▸ TASK TO CARRY OUT:
In the listing below, find the line that contains "Nothing here was" and the line that contains "Design 1 was". Quote both and every line between them, exactly, and nothing more.
------------------------
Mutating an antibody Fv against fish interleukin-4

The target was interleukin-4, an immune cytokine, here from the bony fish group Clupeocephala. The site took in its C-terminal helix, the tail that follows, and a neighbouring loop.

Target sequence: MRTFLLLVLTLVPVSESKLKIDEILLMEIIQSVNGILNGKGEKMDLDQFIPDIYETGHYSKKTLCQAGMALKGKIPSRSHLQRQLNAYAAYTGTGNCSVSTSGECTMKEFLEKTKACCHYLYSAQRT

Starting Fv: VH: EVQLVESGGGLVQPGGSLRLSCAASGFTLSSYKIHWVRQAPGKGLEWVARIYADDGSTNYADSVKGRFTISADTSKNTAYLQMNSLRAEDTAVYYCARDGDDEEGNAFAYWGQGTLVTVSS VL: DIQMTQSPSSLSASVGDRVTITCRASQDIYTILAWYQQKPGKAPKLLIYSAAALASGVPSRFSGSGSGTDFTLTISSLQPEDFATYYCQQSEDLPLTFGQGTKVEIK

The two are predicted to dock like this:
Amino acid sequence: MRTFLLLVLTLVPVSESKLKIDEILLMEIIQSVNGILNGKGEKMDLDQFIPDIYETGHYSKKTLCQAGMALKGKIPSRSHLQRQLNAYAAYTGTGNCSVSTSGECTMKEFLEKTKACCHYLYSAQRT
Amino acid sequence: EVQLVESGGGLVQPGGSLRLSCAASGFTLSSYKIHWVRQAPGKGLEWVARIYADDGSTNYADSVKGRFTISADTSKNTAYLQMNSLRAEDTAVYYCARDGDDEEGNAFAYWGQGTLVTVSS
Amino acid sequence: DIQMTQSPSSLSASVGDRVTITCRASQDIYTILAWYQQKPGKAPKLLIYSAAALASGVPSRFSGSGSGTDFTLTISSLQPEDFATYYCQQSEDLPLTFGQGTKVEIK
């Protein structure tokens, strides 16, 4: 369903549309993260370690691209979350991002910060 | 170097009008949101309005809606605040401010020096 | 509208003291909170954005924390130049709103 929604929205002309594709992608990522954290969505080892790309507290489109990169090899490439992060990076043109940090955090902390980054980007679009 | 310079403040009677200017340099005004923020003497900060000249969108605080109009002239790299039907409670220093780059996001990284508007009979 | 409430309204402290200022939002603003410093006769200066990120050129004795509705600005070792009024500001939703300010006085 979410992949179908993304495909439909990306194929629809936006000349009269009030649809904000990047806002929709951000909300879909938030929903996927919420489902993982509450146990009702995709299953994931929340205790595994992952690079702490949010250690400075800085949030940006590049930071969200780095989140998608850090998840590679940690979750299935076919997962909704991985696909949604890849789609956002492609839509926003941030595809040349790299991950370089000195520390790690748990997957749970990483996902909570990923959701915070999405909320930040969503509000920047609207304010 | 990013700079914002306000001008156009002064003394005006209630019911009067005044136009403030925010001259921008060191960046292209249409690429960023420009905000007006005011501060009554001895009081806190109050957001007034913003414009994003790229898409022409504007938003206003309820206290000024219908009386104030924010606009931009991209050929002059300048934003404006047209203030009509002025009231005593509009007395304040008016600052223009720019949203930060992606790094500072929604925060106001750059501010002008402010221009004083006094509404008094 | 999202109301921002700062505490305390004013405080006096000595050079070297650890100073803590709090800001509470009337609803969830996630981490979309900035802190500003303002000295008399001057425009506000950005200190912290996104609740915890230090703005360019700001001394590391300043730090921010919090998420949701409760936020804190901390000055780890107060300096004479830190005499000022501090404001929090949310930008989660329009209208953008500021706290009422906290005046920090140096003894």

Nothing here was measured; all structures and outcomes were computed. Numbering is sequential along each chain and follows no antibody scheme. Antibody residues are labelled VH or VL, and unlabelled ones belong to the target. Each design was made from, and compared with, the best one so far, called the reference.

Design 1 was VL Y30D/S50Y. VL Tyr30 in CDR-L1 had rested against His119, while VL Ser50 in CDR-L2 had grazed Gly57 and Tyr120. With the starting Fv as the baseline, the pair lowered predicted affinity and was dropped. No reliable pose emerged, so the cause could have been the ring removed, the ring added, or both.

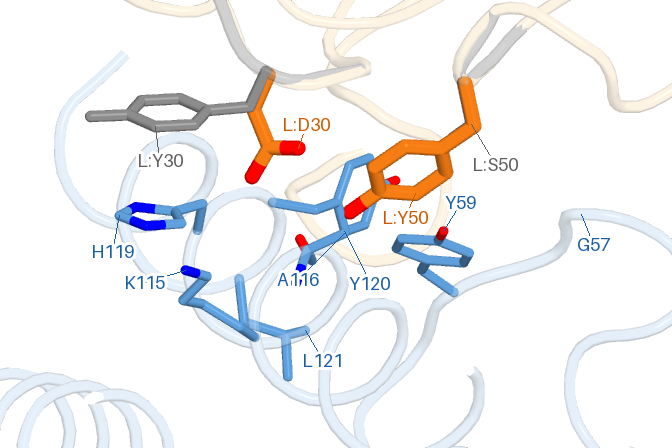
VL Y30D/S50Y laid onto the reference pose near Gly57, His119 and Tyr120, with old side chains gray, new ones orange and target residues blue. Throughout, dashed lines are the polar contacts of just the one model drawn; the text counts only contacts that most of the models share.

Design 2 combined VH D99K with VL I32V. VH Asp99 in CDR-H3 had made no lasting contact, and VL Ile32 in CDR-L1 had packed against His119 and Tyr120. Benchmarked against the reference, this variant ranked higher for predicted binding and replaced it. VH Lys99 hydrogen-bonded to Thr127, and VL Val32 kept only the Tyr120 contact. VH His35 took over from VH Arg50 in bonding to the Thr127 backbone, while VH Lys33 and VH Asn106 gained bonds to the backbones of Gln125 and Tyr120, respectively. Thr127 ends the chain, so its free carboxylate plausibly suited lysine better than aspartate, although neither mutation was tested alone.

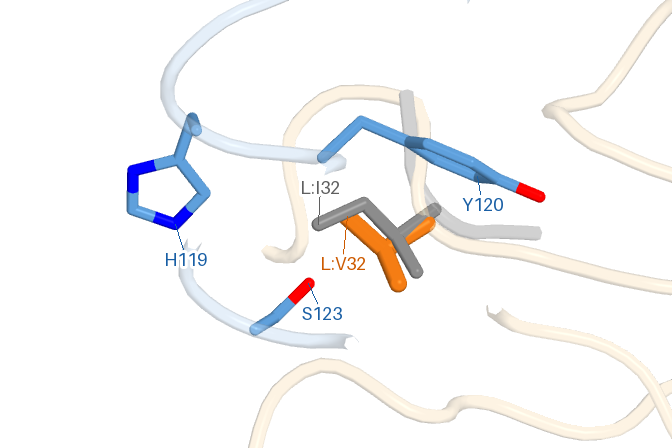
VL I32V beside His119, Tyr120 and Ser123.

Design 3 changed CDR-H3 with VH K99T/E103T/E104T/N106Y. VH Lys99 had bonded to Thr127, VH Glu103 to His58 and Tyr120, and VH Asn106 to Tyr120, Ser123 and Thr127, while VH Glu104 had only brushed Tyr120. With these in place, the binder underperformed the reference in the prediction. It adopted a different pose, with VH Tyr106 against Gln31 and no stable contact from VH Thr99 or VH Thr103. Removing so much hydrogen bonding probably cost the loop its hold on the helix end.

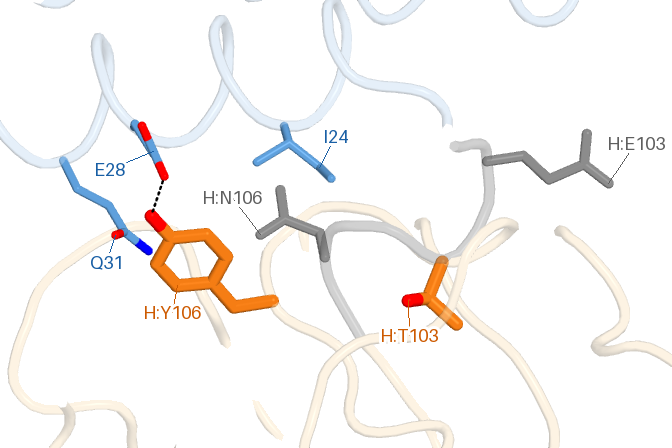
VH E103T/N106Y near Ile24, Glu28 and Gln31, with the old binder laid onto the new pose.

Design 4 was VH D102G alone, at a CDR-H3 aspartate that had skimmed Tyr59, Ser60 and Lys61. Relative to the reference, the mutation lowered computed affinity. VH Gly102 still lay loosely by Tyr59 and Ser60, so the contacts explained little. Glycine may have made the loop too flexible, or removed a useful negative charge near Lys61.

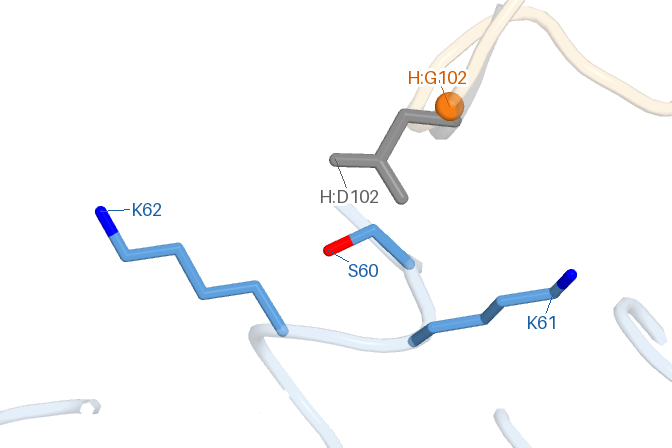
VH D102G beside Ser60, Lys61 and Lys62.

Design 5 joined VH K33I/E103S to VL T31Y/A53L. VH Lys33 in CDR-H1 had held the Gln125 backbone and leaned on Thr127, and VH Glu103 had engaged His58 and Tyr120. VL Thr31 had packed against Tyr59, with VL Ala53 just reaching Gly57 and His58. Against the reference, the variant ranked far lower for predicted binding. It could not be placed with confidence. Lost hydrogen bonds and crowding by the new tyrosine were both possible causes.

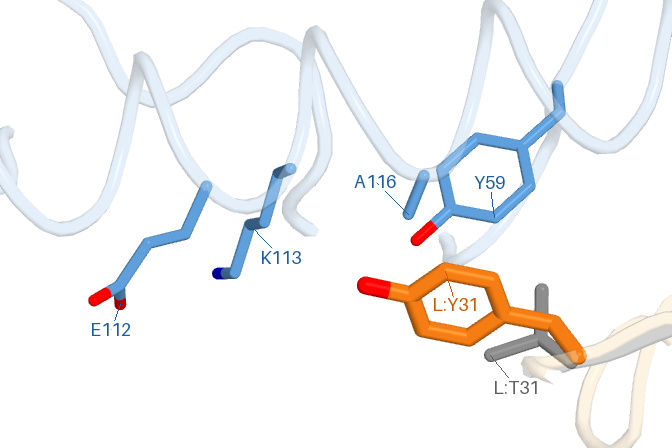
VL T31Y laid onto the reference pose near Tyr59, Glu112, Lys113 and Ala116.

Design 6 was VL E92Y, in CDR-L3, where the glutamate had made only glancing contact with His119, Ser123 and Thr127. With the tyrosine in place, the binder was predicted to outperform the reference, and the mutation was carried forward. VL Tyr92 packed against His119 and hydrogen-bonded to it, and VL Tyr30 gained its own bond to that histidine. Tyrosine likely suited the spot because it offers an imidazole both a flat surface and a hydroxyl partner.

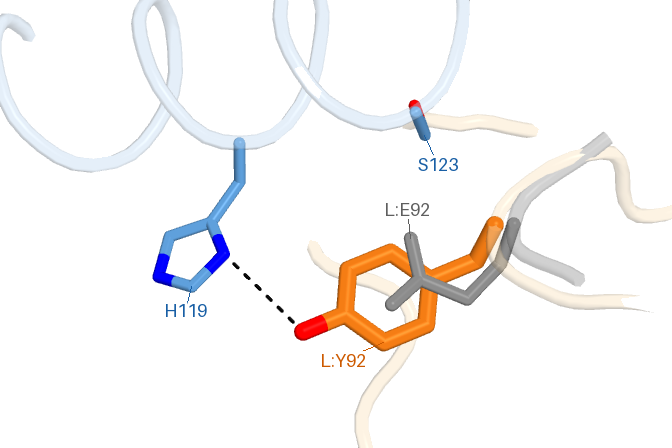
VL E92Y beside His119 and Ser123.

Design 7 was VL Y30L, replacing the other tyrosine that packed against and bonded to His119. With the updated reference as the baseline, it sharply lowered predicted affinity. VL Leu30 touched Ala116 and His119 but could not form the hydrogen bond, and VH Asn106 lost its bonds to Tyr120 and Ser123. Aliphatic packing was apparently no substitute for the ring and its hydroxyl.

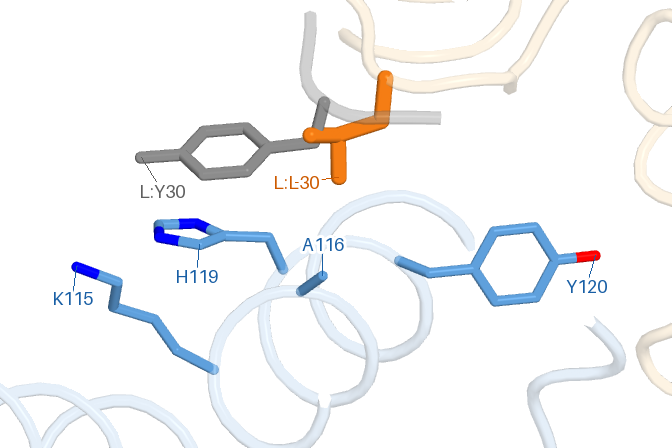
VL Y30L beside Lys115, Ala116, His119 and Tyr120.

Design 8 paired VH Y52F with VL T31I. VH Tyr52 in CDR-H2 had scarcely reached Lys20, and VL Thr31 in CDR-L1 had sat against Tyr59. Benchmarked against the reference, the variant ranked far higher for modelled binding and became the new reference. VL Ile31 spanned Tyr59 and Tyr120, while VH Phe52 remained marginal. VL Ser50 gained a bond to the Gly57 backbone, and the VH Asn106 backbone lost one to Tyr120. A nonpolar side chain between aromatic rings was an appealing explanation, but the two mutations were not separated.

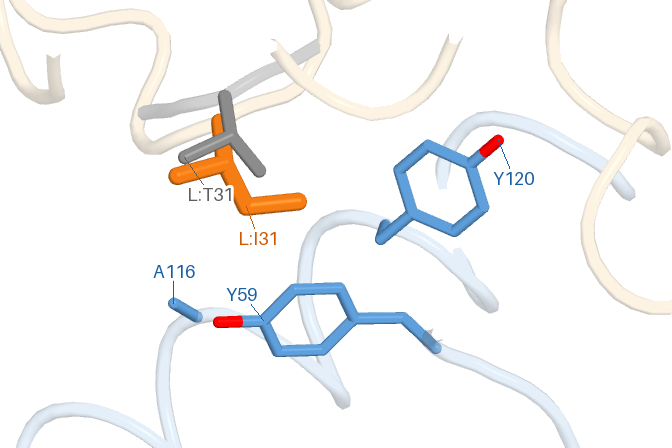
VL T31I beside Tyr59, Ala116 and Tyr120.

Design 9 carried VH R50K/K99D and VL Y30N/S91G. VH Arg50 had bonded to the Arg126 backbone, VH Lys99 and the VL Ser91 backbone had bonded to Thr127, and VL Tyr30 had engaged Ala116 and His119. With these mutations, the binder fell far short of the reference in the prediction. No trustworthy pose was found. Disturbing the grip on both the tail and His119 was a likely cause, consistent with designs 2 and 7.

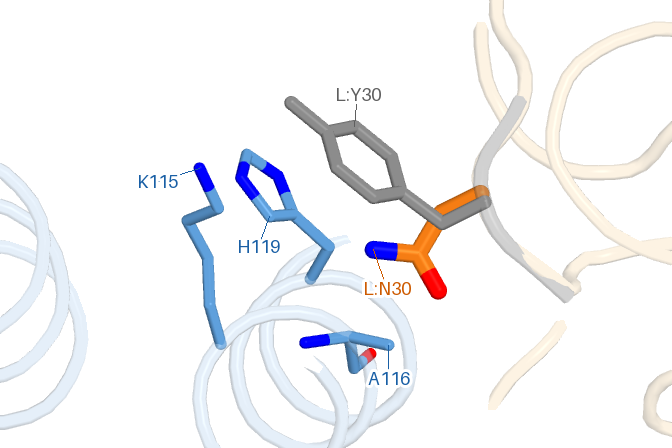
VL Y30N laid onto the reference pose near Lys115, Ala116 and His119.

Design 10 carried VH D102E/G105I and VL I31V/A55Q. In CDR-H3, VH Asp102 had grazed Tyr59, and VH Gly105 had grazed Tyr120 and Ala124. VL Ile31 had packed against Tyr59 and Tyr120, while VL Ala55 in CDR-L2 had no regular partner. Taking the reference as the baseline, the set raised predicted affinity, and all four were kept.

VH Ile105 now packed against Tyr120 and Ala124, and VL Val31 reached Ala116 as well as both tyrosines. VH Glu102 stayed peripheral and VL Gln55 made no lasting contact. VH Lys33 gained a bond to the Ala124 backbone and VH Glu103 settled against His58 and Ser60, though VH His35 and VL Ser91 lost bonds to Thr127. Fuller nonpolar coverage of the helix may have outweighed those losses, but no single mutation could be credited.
------------------------
▸ WRITTEN ANSWER:
Nothing here was measured; all structures and outcomes were computed. Numbering is sequential along each chain and follows no antibody scheme. Antibody residues are labelled VH or VL, and unlabelled ones belong to the target. Each design was made from, and compared with, the best one so far, called the reference.

Design 1 was VL Y30D/S50Y. VL Tyr30 in CDR-L1 had rested against His119, while VL Ser50 in CDR-L2 had grazed Gly57 and Tyr120. With the starting Fv as the baseline, the pair lowered predicted affinity and was dropped. No reliable pose emerged, so the cause could have been the ring removed, the ring added, or both.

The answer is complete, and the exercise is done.